1838. Frequency of the Most Frequent Element

# O(n * log(n)) time | O(log(n)) space
def max_frequency(self, nums: List[int], k: int) -> int:
    nums.sort()
    low, res, total = 0, 0, 0
    for high in range(len(nums)):
        total += nums[high]

        while nums[high] * (high - low + 1) - total > k:
            total -= nums[low]
            low += 1

        res = max(res, high - low + 1)

    return res

To solve this problem, we can use a sliding window approach. The idea is to find the longest subarray in which the difference between the maximum element and the minimum element (after incrementing any element up to k times) is at most k. The frequency of the most frequent element in this subarray will be the maximum frequency we can achieve.

Here’s how you can implement this:

1. Sort the Array: First, sort the array. This allows us to use a sliding window to consider subarrays where all elements can be made equal by incrementing them.

2. Use a Sliding Window: Iterate through the array using two pointers to maintain a sliding window.
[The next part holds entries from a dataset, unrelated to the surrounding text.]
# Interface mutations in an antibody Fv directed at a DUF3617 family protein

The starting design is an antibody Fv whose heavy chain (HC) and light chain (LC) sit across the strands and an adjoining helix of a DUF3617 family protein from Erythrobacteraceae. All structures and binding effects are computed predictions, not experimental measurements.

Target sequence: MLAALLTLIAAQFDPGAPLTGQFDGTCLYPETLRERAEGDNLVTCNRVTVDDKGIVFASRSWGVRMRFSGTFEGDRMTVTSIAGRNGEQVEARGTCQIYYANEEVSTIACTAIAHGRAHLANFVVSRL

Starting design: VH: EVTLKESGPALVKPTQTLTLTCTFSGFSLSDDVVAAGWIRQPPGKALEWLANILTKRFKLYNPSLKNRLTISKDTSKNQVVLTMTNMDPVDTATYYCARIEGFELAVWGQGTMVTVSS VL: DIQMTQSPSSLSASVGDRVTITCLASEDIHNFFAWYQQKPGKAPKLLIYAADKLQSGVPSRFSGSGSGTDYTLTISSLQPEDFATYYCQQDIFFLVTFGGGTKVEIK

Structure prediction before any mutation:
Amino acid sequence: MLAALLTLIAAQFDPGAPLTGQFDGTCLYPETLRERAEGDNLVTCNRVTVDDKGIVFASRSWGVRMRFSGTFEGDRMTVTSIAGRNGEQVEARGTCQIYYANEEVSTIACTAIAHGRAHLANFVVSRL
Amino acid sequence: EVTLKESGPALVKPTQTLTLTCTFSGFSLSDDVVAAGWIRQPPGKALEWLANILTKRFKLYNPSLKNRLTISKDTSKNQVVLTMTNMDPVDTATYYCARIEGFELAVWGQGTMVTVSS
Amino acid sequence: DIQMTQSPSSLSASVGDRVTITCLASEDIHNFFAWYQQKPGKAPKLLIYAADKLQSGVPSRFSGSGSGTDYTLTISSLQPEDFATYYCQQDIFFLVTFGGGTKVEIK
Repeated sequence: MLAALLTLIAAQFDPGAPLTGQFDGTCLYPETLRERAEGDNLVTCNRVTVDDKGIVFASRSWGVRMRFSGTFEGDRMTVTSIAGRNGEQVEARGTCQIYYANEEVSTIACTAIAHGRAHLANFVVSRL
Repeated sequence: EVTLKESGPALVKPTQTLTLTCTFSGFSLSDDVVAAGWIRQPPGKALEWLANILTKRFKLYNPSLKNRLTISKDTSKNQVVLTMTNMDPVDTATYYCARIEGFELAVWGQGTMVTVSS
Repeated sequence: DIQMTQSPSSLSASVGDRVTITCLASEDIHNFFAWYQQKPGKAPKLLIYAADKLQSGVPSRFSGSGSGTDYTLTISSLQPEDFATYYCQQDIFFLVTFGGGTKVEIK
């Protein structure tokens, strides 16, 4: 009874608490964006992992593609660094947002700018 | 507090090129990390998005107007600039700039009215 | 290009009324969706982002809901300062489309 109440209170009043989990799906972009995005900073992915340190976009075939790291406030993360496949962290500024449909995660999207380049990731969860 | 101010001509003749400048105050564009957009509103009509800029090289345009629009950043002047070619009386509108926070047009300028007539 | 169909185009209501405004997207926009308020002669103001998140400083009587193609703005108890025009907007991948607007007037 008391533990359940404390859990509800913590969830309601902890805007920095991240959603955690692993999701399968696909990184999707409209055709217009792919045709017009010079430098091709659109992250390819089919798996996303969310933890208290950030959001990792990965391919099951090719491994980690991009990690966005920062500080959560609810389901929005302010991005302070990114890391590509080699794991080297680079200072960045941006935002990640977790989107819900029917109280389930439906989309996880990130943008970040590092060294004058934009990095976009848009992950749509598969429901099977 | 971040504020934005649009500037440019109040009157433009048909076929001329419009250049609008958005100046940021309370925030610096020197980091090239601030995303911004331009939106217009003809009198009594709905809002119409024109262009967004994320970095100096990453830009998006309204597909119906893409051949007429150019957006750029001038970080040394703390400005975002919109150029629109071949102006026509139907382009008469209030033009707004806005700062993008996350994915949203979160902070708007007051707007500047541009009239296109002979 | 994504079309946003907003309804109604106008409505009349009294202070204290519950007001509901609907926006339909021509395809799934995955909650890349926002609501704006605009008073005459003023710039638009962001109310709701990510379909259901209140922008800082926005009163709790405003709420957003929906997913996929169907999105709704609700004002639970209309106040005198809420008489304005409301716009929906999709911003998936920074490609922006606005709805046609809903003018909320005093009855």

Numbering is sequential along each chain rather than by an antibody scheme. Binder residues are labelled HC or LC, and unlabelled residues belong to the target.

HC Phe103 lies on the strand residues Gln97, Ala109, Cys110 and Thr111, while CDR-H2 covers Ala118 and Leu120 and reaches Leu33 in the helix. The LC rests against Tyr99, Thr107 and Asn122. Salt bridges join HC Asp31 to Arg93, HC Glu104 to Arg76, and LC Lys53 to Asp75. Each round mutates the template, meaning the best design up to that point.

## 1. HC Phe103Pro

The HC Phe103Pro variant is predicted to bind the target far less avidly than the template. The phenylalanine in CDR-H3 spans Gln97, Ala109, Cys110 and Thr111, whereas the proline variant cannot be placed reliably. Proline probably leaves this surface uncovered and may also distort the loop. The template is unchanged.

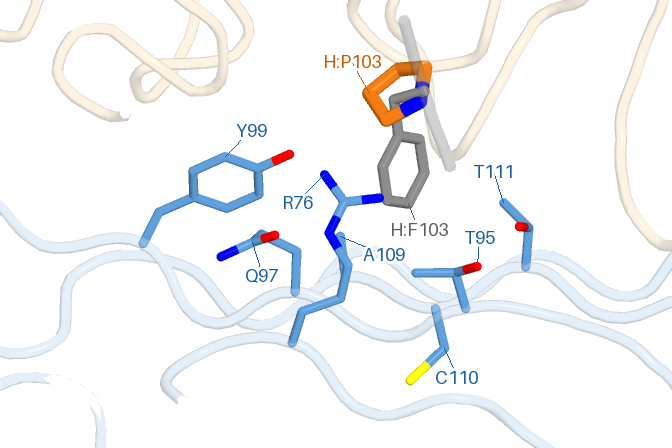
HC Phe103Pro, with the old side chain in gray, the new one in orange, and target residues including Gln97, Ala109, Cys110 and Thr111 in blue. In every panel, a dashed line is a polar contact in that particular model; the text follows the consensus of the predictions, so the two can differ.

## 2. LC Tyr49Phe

The window should contain the longest range of numbers that can be made equal with at most k increments.

3. Calculate the Required Operations: For each window, calculate the total number of operations needed to make all elements in the window equal to the current maximum element.

4. Adjust the Window: If the total operations exceed k, move the start of the window forward to reduce the number of required operations.

5. Update the Maximum Frequency: The maximum frequency is the size of the current window if the total operations are within the allowed limit.